» **DIRECTIONS**
Scan the records for the string "QVQLQESGGGLVQPGGSLRLSCAASGFTISDNLIYWVRQAPEKGLEWVSVIIGYVGLVYYADSVKGRFTVSRDNAKNTLYLQMNSLKPEDAAQYYCAKREYTAGGESTLVRGQGTQVTVSS", then copy each line that has it.

=====

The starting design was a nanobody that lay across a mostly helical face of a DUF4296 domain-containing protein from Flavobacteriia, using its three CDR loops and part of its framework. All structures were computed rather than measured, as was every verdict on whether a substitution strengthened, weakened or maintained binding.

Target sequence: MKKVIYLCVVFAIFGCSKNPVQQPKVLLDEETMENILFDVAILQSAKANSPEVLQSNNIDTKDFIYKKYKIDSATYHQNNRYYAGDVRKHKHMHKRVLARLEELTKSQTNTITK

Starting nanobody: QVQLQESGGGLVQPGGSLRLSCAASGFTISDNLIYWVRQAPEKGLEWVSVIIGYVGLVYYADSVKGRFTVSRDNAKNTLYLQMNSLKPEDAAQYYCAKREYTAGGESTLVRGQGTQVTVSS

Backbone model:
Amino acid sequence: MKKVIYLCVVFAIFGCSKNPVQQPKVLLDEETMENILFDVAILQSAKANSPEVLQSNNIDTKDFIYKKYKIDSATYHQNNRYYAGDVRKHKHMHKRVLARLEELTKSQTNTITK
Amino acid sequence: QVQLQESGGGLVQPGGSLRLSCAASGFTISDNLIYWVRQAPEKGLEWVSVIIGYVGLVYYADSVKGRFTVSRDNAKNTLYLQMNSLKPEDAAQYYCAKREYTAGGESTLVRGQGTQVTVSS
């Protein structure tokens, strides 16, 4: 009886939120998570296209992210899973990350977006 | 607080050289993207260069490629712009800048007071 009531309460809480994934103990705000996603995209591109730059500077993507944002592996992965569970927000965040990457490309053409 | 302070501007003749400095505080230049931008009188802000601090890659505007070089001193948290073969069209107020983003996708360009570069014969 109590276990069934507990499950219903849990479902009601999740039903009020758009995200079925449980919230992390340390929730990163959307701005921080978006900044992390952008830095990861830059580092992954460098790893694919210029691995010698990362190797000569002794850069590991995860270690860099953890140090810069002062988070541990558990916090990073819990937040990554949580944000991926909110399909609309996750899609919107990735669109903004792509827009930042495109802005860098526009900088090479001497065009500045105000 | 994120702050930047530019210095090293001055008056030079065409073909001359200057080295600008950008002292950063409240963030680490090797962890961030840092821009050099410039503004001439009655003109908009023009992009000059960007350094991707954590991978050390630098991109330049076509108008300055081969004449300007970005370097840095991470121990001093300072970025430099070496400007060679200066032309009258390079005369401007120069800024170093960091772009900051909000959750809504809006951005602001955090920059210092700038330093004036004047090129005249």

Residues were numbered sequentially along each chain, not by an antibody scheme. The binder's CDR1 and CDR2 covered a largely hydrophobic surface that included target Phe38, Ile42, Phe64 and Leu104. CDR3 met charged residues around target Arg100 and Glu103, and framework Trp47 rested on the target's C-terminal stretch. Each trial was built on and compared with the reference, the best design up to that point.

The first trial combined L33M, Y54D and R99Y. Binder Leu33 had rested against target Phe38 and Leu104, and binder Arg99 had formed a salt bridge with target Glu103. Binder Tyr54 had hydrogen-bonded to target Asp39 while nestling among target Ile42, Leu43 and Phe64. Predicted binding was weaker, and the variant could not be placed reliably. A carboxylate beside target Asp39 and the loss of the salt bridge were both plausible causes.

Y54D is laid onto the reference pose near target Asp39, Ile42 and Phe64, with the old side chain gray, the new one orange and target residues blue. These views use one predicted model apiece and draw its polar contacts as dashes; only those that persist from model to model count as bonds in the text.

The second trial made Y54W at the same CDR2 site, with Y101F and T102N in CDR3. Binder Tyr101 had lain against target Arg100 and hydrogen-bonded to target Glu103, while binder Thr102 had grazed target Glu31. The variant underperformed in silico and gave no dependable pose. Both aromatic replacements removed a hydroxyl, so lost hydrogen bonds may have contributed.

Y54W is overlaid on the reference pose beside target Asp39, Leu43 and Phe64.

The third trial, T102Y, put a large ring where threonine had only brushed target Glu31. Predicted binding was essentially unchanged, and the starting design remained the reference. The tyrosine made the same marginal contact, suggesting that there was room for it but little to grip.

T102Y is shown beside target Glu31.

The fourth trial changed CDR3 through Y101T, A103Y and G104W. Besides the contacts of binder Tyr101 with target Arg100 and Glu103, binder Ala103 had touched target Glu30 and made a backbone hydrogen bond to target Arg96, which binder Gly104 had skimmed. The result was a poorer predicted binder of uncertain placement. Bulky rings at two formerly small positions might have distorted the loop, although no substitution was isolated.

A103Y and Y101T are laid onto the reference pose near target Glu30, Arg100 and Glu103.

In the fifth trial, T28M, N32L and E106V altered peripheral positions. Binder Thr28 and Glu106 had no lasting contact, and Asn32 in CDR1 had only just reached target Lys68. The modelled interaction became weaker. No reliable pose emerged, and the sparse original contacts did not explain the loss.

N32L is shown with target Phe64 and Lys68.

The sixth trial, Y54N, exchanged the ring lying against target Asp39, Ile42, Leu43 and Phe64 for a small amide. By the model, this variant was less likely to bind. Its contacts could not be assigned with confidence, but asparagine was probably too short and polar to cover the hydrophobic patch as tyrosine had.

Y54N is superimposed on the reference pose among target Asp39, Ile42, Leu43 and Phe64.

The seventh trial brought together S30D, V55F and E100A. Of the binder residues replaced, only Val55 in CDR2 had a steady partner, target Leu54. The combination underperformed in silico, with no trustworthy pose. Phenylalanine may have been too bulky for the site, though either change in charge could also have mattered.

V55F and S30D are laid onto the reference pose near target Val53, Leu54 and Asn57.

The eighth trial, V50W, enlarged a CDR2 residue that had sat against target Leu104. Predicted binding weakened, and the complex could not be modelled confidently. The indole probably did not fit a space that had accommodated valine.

=====

» **SOLUTION TO THIS TASK**
Starting nanobody: QVQLQESGGGLVQPGGSLRLSCAASGFTISDNLIYWVRQAPEKGLEWVSVIIGYVGLVYYADSVKGRFTVSRDNAKNTLYLQMNSLKPEDAAQYYCAKREYTAGGESTLVRGQGTQVTVSS
Amino acid sequence: QVQLQESGGGLVQPGGSLRLSCAASGFTISDNLIYWVRQAPEKGLEWVSVIIGYVGLVYYADSVKGRFTVSRDNAKNTLYLQMNSLKPEDAAQYYCAKREYTAGGESTLVRGQGTQVTVSS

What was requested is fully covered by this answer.